FOR IMMEDIATE RELEASE
August 7, 2006
ALBUQUERQUE, N.M. — E M Optomechanical, Inc. (EMOM) of Albuquerque recently obtained a license from Sandia National Laboratories to produce products based on a Labs-developed technology — a new configuration for interference microscopy.
The need for these types of tools capable of characterizing the fabrication and performance of very small devices came about as a result of the recent growth in micro-electro-mechanical systems (MEMS).
Sandia is a National Nuclear Security Administration laboratory.
The technology was developed by Sandia researchers Mike Sinclair, Maarten de Boer, and Alex Corwin.
Sinclair says Sandia licensed this technology to Tom Swann, president of EMOM, to commercialize the product for several reasons.
“His technical specialty is the design and fabrication of optomechanical instruments, and he is local, which would facilitate the tech transfer,” Sinclair says.
In addition, Swann, as president of Optomec, Inc., successfully transferred another Sandia technology known as laser engineered net shaping. EMOM now holds a license from Sandia and is producing products based on the technology.
EMOM developed its first long-working-distance interference microscope, based on the licensed Sandia technology in collaboration with Auburn University. Known as OPTOPro™ model 622A 3D MEMS Profiler, this first-generation product is intended primarily for use by microsystems researchers for making real-time dynamic measurements of the micro- and nano-scale motions of microsystems devices. Its key feature is that it allows for long-distance functions without any sacrifice in measurement resolution.
This permits capabilities not possible with other techniques, such as space for probes, that are needed to attach to microsystem devices and viewing through portholes into vacuum chambers.

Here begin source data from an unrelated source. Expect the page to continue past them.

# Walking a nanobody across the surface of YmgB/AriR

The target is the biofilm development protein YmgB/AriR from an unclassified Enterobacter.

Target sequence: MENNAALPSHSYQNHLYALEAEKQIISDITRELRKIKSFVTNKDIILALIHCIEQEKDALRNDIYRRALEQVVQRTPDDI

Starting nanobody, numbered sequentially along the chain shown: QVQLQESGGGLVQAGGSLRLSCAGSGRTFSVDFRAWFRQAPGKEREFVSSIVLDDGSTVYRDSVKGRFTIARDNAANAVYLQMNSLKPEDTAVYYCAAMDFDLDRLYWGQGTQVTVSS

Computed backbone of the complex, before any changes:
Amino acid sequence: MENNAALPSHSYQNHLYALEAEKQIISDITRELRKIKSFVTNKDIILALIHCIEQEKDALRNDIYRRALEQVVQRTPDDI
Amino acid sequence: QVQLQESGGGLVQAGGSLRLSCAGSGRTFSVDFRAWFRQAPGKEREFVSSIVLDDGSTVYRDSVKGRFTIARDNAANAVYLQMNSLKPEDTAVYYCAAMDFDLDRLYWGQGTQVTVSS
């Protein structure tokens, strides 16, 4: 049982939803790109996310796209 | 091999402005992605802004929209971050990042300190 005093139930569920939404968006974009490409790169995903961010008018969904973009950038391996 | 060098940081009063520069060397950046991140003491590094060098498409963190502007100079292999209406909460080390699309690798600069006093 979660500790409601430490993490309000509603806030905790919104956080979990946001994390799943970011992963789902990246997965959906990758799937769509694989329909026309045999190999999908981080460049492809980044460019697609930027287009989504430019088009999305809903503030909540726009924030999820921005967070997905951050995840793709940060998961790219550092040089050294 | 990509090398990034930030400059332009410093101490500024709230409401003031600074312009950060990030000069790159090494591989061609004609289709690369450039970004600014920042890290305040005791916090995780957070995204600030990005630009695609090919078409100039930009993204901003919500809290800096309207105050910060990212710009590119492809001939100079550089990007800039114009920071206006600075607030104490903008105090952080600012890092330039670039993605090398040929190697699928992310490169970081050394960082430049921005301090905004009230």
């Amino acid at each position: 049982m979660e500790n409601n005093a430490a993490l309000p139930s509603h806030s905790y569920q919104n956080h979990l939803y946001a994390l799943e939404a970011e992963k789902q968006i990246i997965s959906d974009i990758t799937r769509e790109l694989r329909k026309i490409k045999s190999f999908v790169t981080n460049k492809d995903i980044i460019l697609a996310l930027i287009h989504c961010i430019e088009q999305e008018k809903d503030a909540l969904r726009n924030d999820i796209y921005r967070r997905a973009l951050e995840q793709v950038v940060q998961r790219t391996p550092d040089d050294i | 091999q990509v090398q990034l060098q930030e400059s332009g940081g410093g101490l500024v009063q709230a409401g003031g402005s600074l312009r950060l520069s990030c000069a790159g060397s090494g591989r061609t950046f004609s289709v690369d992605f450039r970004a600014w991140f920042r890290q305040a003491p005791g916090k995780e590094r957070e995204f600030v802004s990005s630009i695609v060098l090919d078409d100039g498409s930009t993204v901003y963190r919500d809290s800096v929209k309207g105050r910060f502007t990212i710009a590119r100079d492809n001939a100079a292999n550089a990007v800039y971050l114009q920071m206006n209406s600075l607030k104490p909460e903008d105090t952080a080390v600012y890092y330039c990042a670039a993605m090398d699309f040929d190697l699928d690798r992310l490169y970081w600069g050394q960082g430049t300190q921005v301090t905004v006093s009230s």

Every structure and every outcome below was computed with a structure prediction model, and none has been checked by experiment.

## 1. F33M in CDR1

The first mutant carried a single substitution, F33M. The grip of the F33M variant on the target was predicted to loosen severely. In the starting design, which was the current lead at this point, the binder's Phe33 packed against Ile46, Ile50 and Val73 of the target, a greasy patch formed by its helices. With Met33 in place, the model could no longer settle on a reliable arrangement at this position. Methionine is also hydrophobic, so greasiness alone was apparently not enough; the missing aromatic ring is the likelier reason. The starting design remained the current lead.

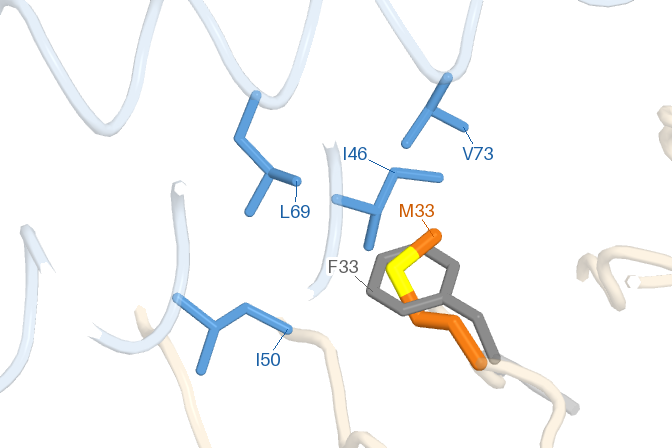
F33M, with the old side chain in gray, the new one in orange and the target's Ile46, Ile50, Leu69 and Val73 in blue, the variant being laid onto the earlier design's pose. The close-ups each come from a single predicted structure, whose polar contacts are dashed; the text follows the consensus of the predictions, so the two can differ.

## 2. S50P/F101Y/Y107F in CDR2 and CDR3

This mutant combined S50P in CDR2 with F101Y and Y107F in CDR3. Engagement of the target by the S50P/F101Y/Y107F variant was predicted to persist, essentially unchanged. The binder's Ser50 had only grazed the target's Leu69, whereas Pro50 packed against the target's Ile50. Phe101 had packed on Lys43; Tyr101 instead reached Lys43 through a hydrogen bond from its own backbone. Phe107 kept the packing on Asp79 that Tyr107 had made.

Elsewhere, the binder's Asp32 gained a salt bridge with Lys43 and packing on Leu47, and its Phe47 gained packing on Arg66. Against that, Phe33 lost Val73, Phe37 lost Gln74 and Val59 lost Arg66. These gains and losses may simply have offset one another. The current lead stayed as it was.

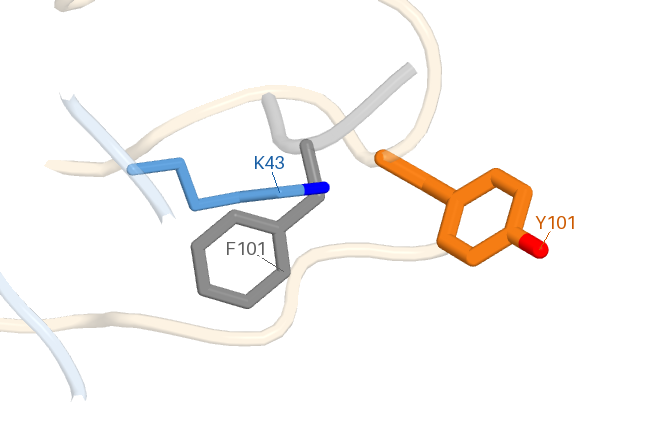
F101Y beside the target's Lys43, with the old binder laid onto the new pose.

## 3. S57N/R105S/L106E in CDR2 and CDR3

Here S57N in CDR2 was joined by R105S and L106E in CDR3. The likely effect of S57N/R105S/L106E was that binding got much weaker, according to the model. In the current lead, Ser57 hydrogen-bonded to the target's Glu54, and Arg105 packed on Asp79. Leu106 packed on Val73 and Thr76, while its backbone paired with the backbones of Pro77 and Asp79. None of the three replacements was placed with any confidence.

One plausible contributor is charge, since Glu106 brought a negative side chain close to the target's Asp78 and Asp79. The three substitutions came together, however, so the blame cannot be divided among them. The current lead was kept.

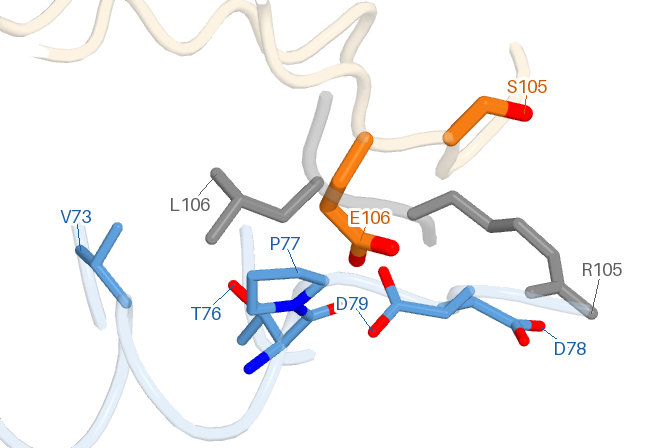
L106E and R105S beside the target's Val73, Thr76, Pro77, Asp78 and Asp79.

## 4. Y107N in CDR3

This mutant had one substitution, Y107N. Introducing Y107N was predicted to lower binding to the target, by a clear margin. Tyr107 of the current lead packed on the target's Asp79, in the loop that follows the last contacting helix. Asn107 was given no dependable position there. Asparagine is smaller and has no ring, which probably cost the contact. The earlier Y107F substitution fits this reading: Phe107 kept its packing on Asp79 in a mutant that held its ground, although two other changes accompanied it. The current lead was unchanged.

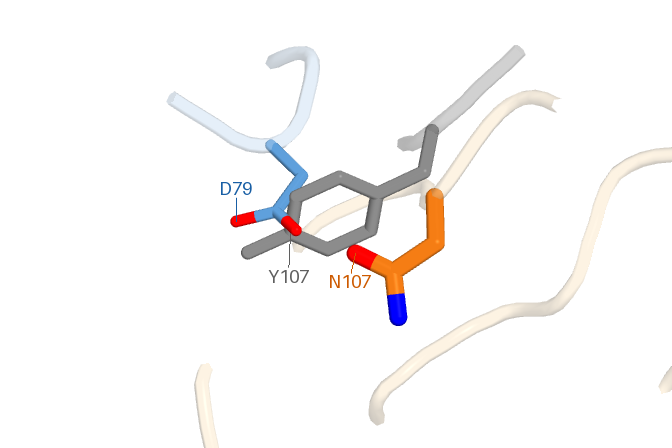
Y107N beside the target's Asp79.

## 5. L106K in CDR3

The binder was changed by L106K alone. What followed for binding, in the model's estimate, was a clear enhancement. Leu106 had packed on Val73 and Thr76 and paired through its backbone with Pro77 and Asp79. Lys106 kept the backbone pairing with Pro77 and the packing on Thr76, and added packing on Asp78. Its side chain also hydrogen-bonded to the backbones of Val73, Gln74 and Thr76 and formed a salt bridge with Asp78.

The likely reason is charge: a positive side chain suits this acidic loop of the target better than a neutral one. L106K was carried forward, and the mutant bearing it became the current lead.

W. Robert Ashurst, assistant professor of chemical engineering at Auburn University’s Samuel Ginn College of Engineering — whose research interests include MEMS systems design, fabrication and reliability — says that having OPTOPro™ will “allow me to cut a year off my research project schedule by providing the measurement data that I need.”
The interference microscope developed by EMOM is controlled by MEMScript™ software, also developed by Sandia researchers and licensed to EMOM. The software acquires and analyzes collected data.
“This software has several unique features — such as the ability to control microsystem devices — which by nature have moving parts, and making real time measurements of performance,” Corwin says.
The software was used with the EMOM-built 3-D MEMS profiler to run a test on a microsystems device on loan from Sandia. This device had previously been characterized and documented by the Labs.
“This benchmarking was very significant in that it demonstrated that the technical aspects of the technology had been successfully transferred,” says de Boer.
“Successful technology transfer efforts like this are a real win-win,” says Paul Smith, Sandia’s licensing executive responsible for the agreement with EMOM. “In this situation, Sandia will realize a reduction in the resources needed to maintain this technology internally while also helping to create jobs and make important laboratory equipment available to the research community.”
Sandia is a multiprogram laboratory operated by Sandia Corporation, a Lockheed Martin company, for the U.S. Department of Energy’s National Nuclear Security Administration. Sandia has major R&D responsibilities in national security, energy and environmental technologies, and economic competitiveness.